Requesting an increase in your fee schedule can be daunting, but don’t forget that the whole point of a contract negotiation is negotiating.
“When writing the letter requesting an increase, I would ask for a 5% increase, knowing that payors will be negotiating down,” Khabinskay advises. “They will usually meet you halfway at 2-3%.”
If your negotiation is approved, Khabinskay says to expect the new, increased fee schedule to start in the new fiscal year. If you get declined, you have the right to appeal, but Khabinskay says that the overall process is very difficult.
“If the insurance company is funded by the state, you may not be able to negotiate rates at all,” Khabinskay warns. “If a negotiation is declined, try again in six months.”
One way to make the negotiation process easier is to look at the insurance that your patients are covered by. The more patients you have covered under a payor, the more likely they are to grant you an increase in compensation.
“Pursue the payors that you already know,” Stern says. “Make them believe that negotiating with you is in their best interest.”
Dreskin advises to make payors see an increase in fee schedule in a mutually beneficial light, instead of a negative one.
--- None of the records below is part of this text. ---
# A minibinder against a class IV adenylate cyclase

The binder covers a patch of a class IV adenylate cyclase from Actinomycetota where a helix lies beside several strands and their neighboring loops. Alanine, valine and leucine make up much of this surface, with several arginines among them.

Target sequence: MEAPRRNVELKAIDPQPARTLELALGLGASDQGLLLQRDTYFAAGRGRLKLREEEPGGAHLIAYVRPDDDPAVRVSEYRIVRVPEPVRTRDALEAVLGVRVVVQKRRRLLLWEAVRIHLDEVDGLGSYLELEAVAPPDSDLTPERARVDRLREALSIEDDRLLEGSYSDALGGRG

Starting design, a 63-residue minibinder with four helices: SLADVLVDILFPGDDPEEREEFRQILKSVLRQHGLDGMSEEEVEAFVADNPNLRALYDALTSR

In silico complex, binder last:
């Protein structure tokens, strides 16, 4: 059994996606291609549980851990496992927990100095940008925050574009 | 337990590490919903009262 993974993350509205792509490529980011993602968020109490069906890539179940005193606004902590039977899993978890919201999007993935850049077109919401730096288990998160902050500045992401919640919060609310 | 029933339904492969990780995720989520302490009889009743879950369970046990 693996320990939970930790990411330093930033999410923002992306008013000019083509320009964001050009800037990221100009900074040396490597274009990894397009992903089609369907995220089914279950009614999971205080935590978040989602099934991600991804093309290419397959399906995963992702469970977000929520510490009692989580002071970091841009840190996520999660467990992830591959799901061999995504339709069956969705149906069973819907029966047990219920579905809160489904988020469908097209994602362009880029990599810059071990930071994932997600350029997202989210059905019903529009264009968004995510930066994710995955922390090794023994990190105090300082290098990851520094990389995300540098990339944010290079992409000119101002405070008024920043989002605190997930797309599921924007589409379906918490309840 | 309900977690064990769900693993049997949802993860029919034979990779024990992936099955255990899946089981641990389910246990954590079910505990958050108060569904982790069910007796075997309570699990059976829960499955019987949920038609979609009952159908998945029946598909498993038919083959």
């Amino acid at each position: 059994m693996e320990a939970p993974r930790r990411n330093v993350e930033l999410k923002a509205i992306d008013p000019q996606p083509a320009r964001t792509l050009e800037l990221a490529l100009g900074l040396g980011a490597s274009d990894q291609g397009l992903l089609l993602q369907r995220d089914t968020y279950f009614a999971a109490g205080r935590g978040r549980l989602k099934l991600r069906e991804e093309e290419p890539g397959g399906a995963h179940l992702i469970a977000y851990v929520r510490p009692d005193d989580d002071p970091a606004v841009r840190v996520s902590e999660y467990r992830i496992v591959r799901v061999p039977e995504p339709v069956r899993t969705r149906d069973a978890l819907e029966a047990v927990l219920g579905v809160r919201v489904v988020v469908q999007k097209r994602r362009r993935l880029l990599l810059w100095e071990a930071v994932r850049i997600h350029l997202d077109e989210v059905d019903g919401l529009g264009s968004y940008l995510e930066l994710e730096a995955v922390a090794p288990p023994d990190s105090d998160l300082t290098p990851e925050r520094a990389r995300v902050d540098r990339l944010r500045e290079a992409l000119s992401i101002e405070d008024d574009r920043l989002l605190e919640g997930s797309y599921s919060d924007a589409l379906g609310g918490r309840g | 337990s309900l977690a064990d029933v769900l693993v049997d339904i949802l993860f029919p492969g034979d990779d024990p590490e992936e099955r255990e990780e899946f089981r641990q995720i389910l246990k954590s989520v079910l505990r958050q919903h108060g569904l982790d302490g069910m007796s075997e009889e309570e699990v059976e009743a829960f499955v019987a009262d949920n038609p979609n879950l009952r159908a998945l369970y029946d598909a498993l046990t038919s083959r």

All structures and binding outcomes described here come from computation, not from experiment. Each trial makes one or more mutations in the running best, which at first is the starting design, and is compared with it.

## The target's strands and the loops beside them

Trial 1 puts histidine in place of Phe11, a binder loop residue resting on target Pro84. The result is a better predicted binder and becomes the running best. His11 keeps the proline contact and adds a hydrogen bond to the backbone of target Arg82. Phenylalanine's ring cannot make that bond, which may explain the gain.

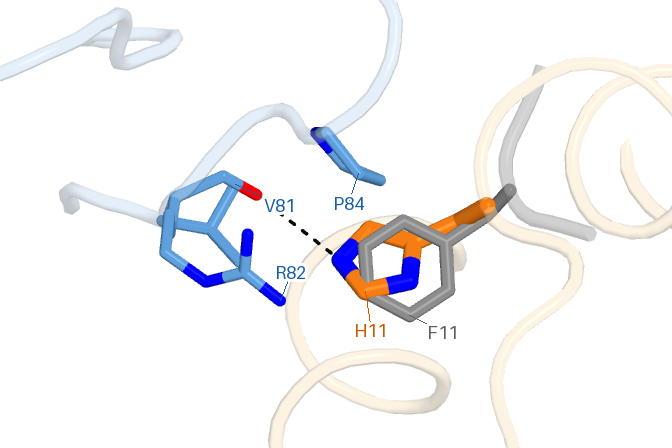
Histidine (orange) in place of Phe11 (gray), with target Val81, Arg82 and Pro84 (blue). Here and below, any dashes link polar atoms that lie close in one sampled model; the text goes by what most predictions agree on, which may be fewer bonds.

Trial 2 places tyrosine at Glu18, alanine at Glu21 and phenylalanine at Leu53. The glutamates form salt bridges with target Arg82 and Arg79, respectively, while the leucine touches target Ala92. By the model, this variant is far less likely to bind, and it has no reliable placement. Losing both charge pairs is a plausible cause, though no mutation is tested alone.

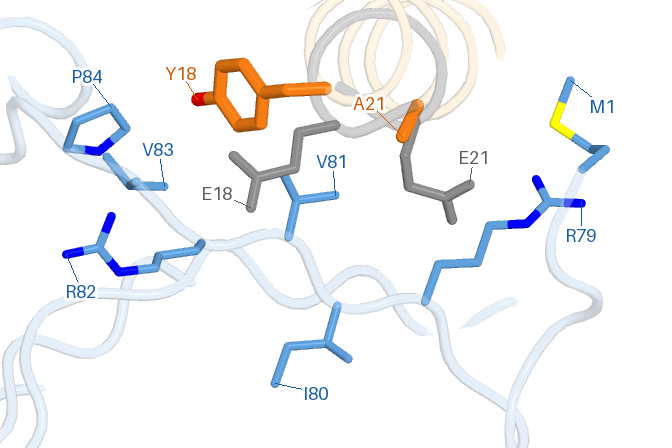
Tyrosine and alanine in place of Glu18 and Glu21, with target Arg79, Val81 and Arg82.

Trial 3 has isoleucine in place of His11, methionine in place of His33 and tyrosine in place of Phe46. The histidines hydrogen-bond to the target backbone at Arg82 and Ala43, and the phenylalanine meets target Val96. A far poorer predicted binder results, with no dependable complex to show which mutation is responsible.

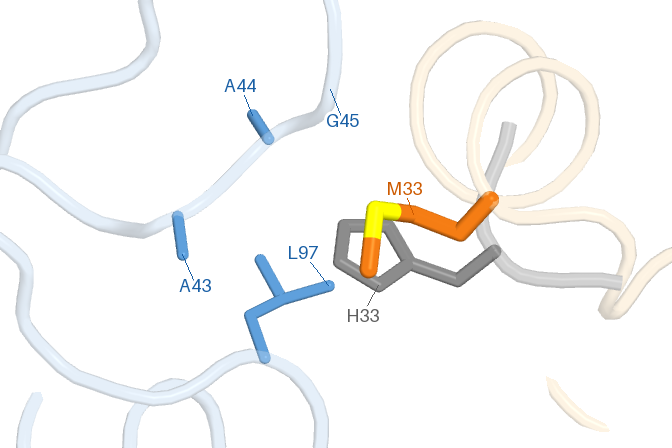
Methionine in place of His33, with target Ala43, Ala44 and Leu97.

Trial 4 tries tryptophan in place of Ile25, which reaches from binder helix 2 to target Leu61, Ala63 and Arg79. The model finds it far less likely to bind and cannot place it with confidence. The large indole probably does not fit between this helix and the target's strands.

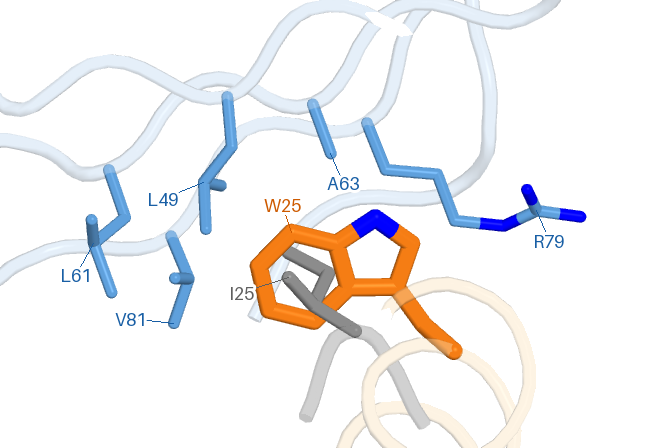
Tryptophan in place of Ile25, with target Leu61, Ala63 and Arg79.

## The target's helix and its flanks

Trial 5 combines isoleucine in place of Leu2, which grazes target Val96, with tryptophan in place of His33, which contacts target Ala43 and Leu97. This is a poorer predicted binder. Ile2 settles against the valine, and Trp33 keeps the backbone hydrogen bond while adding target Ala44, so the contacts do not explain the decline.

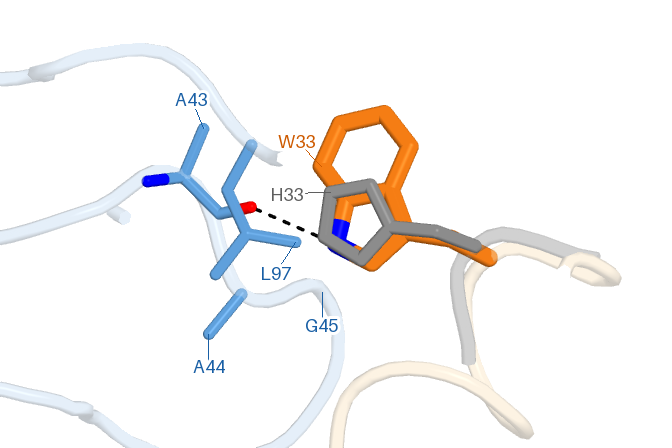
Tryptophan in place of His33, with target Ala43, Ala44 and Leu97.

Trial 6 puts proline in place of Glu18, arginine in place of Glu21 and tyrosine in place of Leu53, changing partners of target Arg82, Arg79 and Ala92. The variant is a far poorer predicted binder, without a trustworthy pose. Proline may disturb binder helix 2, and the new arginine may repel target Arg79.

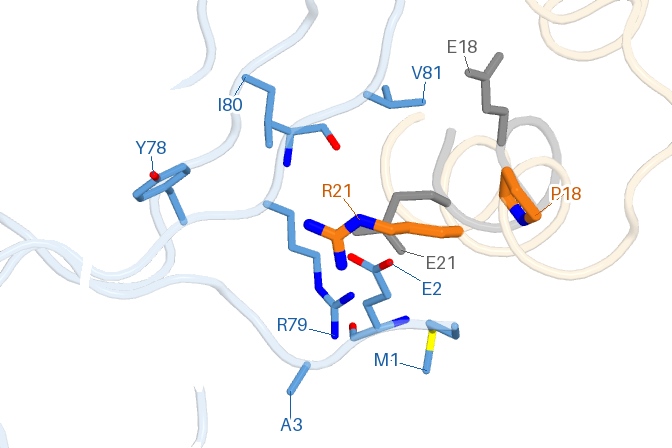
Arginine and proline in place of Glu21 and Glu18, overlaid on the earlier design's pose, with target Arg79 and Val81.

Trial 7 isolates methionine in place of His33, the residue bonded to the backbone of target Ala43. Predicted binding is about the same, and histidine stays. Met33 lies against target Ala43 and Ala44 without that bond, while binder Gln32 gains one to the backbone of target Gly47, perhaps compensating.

“Telling the payor that you want more while they get less is going to create an adversarial situation,” Dreskin warns. “Give them something in return. Show them that you can save them money by keeping their patients out of the emergency room.”
Dreskin says that if you have statistics demonstrating that your patient volume has gone up, while the patient volume at ERs in your vicinity has gone down, you can use that as an incentive to get a higher rate.